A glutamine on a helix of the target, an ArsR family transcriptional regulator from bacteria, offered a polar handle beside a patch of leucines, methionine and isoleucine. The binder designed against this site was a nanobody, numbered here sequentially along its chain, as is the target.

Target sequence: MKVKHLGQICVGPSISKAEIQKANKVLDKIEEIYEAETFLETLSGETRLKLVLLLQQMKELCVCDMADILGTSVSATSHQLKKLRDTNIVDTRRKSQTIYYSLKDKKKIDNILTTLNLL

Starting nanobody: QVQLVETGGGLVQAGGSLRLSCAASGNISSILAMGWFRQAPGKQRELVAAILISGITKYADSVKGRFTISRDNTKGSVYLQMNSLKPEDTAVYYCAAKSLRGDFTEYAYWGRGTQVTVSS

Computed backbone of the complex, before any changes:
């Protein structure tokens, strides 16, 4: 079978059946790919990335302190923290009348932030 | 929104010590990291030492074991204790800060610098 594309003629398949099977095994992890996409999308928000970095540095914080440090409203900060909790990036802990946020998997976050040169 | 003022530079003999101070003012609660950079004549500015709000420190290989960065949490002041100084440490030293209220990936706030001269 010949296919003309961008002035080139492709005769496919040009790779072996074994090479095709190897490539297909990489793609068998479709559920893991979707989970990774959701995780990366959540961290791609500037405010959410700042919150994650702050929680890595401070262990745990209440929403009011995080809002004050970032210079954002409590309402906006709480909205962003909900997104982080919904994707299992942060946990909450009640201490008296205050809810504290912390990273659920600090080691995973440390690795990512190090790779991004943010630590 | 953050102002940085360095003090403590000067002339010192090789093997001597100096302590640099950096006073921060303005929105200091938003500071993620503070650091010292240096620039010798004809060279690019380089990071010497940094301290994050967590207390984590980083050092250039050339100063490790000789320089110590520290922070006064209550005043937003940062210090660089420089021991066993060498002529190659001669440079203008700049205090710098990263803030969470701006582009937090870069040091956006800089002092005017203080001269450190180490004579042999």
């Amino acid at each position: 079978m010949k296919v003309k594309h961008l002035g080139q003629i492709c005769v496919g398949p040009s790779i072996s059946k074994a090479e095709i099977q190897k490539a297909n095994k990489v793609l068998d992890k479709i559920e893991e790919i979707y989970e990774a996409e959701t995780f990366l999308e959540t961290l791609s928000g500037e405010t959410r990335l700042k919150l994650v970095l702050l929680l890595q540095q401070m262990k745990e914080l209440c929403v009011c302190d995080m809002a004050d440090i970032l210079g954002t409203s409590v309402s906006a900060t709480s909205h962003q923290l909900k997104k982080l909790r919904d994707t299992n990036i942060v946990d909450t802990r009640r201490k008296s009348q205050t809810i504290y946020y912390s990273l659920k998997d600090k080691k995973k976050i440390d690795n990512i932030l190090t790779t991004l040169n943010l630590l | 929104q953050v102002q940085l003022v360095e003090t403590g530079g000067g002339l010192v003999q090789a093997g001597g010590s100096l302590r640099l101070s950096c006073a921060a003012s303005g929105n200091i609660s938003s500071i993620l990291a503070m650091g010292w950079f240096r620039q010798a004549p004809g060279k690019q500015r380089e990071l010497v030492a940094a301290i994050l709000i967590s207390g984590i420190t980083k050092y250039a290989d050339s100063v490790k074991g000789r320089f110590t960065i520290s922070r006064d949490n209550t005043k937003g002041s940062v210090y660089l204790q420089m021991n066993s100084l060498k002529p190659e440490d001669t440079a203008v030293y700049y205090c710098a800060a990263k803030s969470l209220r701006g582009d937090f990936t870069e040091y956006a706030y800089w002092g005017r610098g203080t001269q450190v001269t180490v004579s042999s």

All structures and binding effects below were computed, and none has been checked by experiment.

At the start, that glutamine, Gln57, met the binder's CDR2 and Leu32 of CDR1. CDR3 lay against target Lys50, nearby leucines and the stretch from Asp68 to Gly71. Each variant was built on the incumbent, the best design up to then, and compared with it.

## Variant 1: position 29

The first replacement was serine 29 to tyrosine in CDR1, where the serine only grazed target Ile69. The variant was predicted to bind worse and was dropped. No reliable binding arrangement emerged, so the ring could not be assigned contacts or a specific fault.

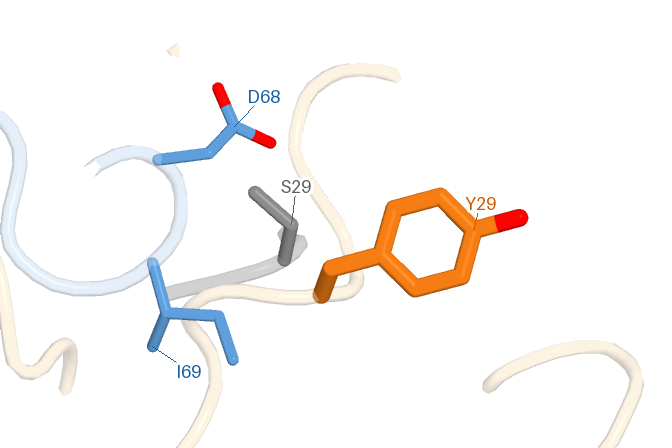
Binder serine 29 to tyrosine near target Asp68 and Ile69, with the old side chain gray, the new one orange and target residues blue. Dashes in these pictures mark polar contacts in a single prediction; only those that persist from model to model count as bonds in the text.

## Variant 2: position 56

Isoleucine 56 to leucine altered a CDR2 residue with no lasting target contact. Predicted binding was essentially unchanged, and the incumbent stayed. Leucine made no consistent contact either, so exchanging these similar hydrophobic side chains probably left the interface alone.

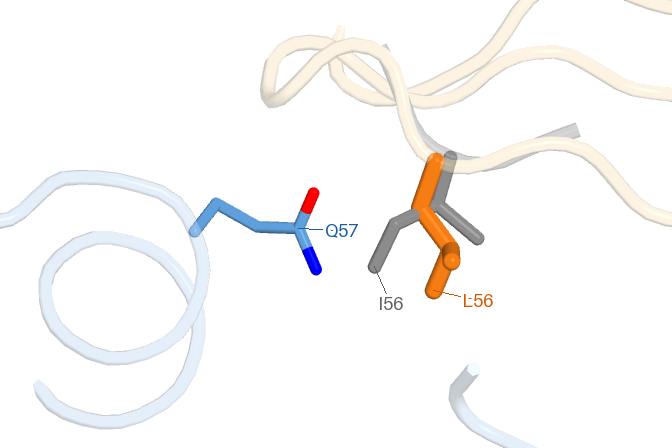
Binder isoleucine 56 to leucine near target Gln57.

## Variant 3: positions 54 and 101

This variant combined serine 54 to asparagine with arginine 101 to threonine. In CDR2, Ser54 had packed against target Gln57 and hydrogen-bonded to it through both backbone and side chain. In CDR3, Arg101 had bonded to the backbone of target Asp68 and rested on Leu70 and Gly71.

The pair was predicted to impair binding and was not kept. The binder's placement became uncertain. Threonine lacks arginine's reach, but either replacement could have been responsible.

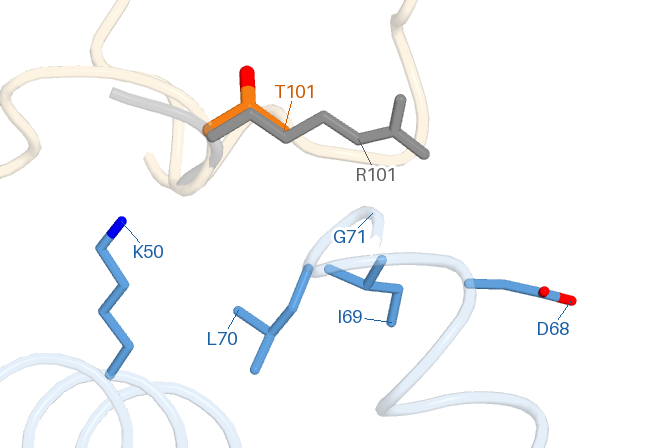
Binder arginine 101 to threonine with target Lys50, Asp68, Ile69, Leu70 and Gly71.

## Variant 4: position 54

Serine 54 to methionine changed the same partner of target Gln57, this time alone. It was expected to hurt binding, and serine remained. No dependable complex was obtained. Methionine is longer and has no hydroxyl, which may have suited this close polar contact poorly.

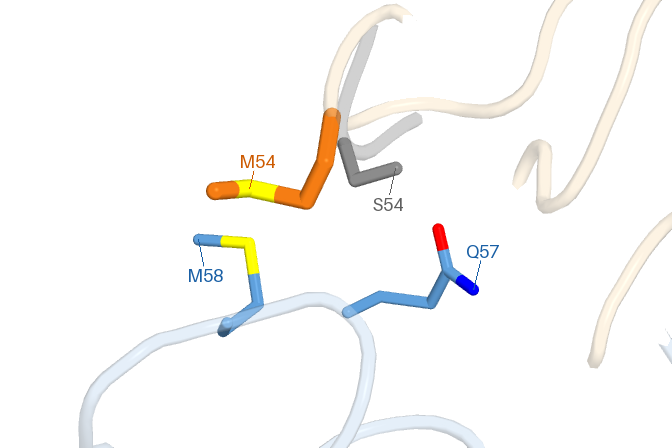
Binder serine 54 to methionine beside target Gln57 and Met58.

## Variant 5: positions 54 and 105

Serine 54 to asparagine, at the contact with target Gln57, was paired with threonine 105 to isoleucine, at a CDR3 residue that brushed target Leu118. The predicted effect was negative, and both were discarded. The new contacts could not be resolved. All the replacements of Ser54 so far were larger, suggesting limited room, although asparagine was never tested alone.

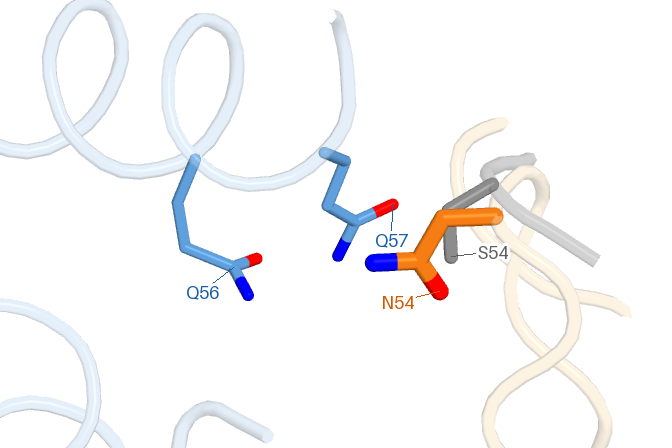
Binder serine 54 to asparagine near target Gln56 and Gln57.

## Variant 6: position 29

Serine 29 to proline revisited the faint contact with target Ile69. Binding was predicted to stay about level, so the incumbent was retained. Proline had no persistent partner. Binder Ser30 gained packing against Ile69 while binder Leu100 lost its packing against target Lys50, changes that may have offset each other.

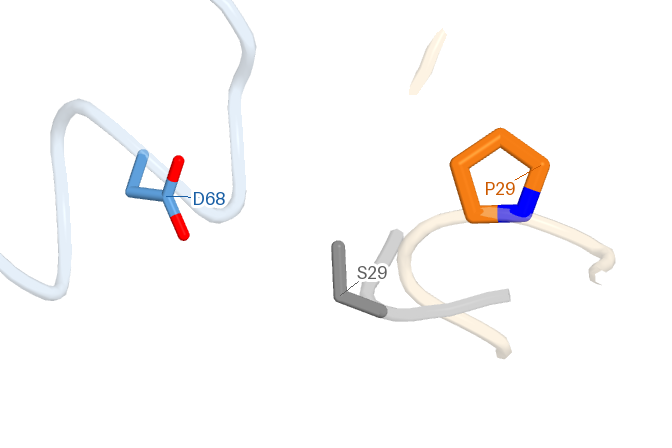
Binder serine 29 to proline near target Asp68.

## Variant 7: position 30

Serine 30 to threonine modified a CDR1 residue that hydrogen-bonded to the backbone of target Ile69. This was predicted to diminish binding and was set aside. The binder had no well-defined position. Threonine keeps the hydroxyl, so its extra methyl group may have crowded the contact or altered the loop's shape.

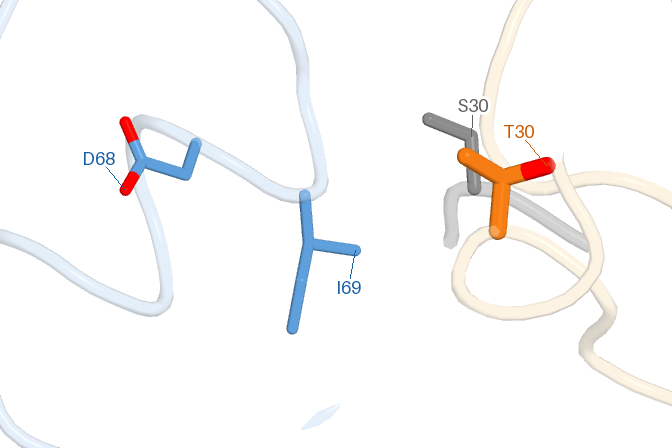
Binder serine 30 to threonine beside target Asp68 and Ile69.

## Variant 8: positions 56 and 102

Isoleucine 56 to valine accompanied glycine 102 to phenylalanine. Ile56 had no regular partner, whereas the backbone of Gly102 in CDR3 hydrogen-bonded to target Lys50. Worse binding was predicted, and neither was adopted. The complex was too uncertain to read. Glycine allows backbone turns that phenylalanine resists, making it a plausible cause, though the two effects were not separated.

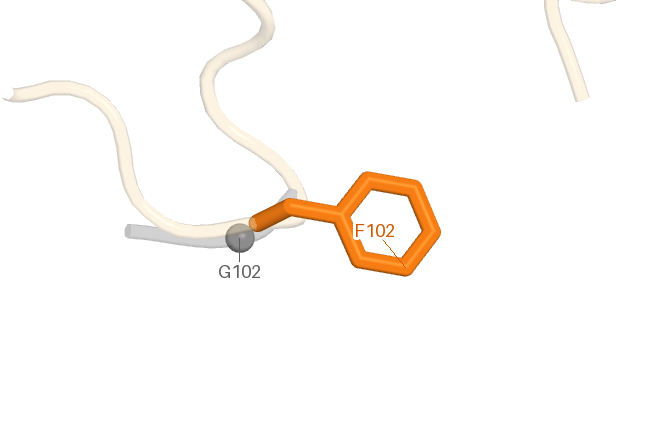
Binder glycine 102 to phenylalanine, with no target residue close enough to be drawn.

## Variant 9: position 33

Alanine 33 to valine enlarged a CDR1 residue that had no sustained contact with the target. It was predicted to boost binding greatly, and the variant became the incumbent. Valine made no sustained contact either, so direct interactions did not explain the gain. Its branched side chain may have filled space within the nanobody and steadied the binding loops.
◇ ◇ ◇ ◇ ◇
> [The problem] Report, for the data above, every line in which the string "partner" appears.

> [Solution to this exercise]
Serine 54 to methionine changed the same partner of target Gln57, this time alone. It was expected to hurt binding, and serine remained. No dependable complex was obtained. Methionine is longer and has no hydroxyl, which may have suited this close polar contact poorly.
Serine 29 to proline revisited the faint contact with target Ile69. Binding was predicted to stay about level, so the incumbent was retained. Proline had no persistent partner. Binder Ser30 gained packing against Ile69 while binder Leu100 lost its packing against target Lys50, changes that may have offset each other.
Isoleucine 56 to valine accompanied glycine 102 to phenylalanine. Ile56 had no regular partner, whereas the backbone of Gly102 in CDR3 hydrogen-bonded to target Lys50. Worse binding was predicted, and neither was adopted. The complex was too uncertain to read. Glycine allows backbone turns that phenylalanine resists, making it a plausible cause, though the two effects were not separated.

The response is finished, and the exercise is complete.